III. Admissibility Of Ms. Sapien’s Statements To Officer Born

        In his first and second points, Appellant argues that the trial court erred by allowing the police officer who initially spoke with Sapien at Appellant’s apartment, Officer Jennifer Born, to testify concerning Sapien’s statements.  Appellant claims that Sapien’s statements were inadmissible because they were privileged under the husband-wife privilege and, further, that the admission of Sapien’s statements through Officer Born violated his Sixth Amendment Confrontation Clause rights.  According to the State, Appellant waived the husband-wife privilege and the admission of Officer Born’s testimony concerning Sapien’s statements to her did not violate the Confrontation Clause.

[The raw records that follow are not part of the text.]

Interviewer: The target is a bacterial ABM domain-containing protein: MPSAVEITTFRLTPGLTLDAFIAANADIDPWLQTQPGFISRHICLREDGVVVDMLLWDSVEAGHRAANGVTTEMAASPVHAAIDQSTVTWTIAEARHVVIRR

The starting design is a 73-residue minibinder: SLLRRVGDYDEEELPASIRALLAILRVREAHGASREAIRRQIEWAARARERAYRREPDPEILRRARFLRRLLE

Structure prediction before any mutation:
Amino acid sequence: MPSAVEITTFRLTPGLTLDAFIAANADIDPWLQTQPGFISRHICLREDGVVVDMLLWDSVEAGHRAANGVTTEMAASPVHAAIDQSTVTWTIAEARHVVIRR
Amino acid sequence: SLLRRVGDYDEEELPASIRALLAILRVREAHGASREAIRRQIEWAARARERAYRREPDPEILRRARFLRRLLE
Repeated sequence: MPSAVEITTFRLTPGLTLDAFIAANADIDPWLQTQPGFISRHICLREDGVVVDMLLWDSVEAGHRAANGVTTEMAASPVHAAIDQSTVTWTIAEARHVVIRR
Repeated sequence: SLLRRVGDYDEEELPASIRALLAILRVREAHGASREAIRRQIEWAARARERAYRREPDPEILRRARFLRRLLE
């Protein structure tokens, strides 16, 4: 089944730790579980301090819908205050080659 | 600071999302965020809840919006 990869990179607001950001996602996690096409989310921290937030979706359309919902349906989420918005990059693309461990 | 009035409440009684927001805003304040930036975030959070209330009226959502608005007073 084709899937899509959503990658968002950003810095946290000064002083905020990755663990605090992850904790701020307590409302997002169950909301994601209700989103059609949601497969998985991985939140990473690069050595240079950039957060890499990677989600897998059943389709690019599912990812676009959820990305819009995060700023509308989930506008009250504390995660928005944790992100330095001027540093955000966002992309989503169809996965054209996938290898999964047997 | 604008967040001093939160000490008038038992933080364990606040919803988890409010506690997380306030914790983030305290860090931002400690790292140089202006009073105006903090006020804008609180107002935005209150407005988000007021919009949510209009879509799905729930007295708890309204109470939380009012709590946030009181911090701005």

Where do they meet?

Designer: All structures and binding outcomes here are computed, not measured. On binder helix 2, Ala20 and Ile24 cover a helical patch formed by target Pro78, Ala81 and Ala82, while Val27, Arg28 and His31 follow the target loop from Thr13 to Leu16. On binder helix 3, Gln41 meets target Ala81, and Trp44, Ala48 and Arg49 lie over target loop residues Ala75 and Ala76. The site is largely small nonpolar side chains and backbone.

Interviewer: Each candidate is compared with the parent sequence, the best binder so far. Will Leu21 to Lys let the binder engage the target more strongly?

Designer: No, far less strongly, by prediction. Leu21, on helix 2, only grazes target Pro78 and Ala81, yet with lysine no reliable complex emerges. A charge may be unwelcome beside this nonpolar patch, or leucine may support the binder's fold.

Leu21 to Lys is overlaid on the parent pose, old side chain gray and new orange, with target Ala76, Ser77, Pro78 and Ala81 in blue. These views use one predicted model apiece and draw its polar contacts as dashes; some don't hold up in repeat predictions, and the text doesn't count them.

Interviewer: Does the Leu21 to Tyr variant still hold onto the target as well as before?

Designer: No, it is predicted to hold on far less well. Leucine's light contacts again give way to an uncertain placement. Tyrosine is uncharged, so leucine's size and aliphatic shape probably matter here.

        A. Standard of Review

        We will not disturb a trial court's decision to admit or exclude evidence absent an abuse of discretion.  Montgomery v. State, 810 S.W.2d 372, 390-91 (Tex. Crim. App. 1991) (op. on reh'g).  It follows that the admission of evidence is within the sound discretion of the trial court.  Metts v. State, 22 S.W.3d 544, 550 (Tex. App.—Fort Worth 2000, pet. ref’d)  If the trial court's ruling is within the zone of reasonable disagreement, we will not disturb it on appeal.  Id.  Furthermore, if we can uphold the trial court's decision on any theory applicable to the case, we will do so. Id.; see also Guzman v. State, 955 S.W.2d 85, 89 (Tex. Crim. App. 1997) (holding that appellate court should normally defer to trial court's evidentiary rulings).

        B. Confrontation Clause and Crawford

        The United States Supreme Court revised the analytical framework used to determine the admissibility of hearsay statements in light of a defendant’s Sixth Amendment right to confrontation in Crawford v. Washington, 541 U.S. 36, 124 S. Ct. 1354 (2004).  There, the Court performed an extensive evaluation of the historical underpinnings of the Confrontation Clause and stated that “[a]lthough the results of our decisions have generally been faithful to the original meaning of the Confrontation Clause, the same cannot be said of our rationales.”  Id. at 1369.  After noting the rule in Ohio v. Roberts, which conditioned the admissibility of hearsay evidence on whether it falls within a “firmly rooted hearsay exception” or bears “particularized guarantees of trustworthiness,” the Court reasoned that this approach was inconsistent with the historical and logical purposes surrounding the original intent of the Confrontation Clause. See id.; Ohio v. Roberts, 448 U.S. 56, 66, 100 S. Ct. 2531, 2539 (1980).  In discussing the rule set out in Roberts and the inherent problems associated therewith, the Court stated that “[w]here testimonial statements are involved, we do not think the Framers meant to leave the Sixth Amendment’s protection to the vagaries of the rules of evidence, much less to amorphous notions of ‘reliability.’”  Crawford, 124 S. Ct. at 1370.